### STUDY MATERIAL
+++

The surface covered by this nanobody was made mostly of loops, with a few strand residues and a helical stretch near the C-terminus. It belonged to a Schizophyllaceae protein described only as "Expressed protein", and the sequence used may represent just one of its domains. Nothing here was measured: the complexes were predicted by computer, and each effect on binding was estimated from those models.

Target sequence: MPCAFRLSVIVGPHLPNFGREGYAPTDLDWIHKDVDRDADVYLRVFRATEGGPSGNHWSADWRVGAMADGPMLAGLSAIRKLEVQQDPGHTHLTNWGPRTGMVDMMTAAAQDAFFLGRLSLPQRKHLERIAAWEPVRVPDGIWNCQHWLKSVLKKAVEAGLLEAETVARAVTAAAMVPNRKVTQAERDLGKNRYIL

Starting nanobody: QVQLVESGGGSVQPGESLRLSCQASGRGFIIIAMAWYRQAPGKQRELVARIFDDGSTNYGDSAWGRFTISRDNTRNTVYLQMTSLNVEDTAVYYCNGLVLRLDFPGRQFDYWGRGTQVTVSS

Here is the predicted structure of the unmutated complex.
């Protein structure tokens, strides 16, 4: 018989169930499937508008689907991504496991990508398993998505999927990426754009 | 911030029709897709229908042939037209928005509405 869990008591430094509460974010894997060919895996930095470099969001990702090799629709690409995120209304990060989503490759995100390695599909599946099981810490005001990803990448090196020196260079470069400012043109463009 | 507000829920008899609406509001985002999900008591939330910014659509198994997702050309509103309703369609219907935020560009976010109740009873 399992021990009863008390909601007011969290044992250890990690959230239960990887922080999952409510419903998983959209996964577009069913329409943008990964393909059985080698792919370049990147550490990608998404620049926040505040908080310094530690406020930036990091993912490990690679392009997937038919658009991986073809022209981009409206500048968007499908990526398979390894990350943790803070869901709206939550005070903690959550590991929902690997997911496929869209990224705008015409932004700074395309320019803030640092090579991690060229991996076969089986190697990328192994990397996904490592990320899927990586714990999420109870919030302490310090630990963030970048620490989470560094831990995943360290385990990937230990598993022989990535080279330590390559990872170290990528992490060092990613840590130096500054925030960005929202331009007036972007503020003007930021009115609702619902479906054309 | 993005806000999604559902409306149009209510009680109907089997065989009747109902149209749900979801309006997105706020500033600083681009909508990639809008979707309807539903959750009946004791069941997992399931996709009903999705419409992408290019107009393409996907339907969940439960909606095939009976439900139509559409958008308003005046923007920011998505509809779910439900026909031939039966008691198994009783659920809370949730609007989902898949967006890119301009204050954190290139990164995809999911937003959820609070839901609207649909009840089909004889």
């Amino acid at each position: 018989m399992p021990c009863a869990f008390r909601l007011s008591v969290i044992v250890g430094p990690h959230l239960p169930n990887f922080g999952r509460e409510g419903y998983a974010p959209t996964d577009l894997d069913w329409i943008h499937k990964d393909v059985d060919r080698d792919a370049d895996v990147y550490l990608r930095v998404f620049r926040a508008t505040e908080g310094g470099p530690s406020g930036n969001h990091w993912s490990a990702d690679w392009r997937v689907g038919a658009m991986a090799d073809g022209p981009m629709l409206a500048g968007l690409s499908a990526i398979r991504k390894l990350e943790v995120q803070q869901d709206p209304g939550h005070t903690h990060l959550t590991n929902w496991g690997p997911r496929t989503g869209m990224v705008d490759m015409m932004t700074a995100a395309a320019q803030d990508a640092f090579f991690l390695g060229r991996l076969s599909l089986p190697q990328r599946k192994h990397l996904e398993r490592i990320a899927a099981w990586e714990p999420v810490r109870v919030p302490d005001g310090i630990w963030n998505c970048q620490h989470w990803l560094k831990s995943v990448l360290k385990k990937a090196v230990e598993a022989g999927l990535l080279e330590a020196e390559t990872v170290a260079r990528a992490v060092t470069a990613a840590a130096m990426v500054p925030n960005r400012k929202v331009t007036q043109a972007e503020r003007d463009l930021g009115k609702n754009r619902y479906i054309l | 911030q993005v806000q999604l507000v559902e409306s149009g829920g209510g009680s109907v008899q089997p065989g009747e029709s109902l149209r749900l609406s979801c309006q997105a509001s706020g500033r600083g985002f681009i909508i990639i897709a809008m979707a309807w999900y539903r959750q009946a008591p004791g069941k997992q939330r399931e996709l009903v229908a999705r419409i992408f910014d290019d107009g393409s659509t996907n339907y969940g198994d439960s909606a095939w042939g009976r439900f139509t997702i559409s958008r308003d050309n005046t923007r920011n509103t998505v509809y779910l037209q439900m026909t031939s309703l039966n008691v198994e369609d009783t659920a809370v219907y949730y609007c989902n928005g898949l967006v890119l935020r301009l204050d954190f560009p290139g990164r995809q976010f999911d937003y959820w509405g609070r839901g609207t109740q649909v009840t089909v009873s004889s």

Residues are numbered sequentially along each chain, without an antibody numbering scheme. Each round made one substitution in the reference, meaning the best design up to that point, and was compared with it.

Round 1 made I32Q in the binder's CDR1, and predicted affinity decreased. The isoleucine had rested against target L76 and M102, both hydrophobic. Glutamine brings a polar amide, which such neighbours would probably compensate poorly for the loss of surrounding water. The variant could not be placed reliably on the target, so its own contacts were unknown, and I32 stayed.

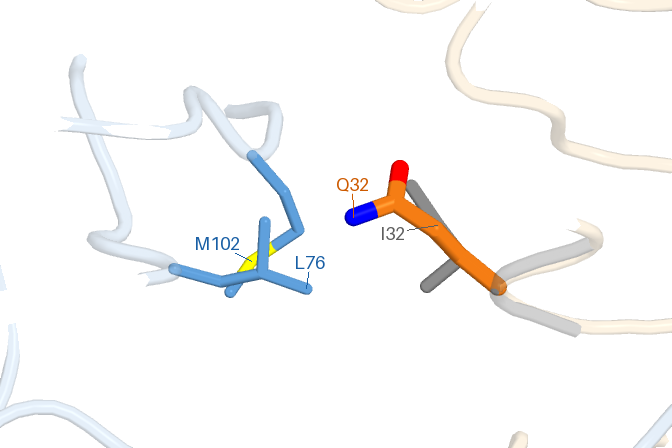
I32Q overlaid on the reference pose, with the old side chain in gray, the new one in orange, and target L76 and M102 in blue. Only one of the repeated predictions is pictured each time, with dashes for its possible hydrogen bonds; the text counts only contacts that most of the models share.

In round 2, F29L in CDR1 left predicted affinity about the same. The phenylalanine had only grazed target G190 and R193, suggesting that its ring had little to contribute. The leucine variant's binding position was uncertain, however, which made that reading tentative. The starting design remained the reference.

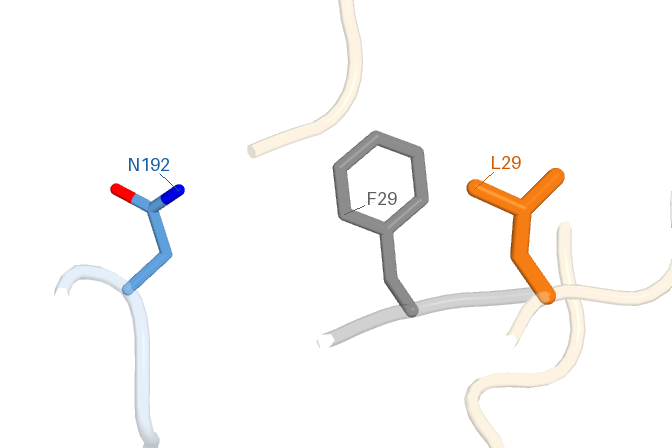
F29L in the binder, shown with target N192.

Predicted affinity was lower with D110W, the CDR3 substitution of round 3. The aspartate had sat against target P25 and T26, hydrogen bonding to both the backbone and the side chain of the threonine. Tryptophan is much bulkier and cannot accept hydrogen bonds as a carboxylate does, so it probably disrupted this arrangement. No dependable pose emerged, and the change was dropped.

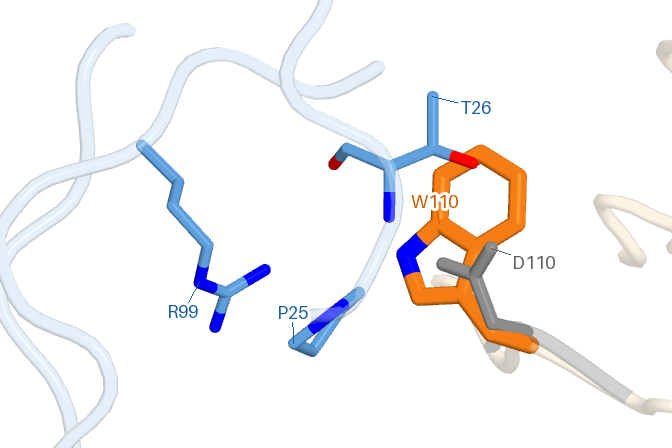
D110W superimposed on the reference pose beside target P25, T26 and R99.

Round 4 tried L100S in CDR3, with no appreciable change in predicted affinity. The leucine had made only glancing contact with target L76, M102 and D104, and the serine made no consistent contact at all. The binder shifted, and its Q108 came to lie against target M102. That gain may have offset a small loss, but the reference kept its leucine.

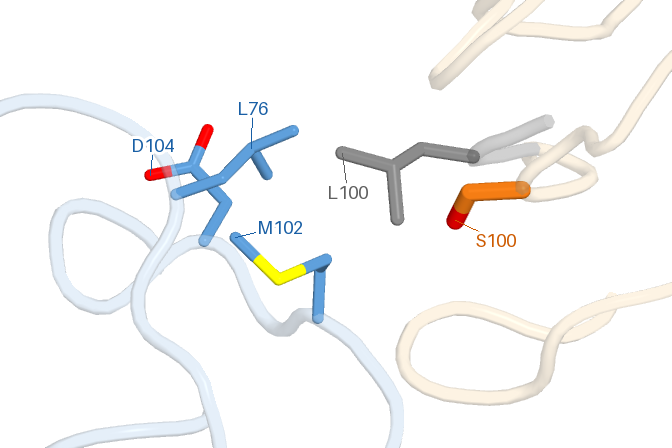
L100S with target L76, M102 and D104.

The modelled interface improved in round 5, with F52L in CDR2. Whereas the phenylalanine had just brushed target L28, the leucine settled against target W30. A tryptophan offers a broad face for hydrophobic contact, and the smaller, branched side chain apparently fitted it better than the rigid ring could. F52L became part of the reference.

+++

### PROBLEM DESCRIPTION
Please print exactly what appears from the first line of the data through the line with "Here is the", including both of those lines and nothing past them.

### SOLUTION TO THIS TASK
The surface covered by this nanobody was made mostly of loops, with a few strand residues and a helical stretch near the C-terminus. It belonged to a Schizophyllaceae protein described only as "Expressed protein", and the sequence used may represent just one of its domains. Nothing here was measured: the complexes were predicted by computer, and each effect on binding was estimated from those models.

Target sequence: MPCAFRLSVIVGPHLPNFGREGYAPTDLDWIHKDVDRDADVYLRVFRATEGGPSGNHWSADWRVGAMADGPMLAGLSAIRKLEVQQDPGHTHLTNWGPRTGMVDMMTAAAQDAFFLGRLSLPQRKHLERIAAWEPVRVPDGIWNCQHWLKSVLKKAVEAGLLEAETVARAVTAAAMVPNRKVTQAERDLGKNRYIL

Starting nanobody: QVQLVESGGGSVQPGESLRLSCQASGRGFIIIAMAWYRQAPGKQRELVARIFDDGSTNYGDSAWGRFTISRDNTRNTVYLQMTSLNVEDTAVYYCNGLVLRLDFPGRQFDYWGRGTQVTVSS

Here is the predicted structure of the unmutated complex.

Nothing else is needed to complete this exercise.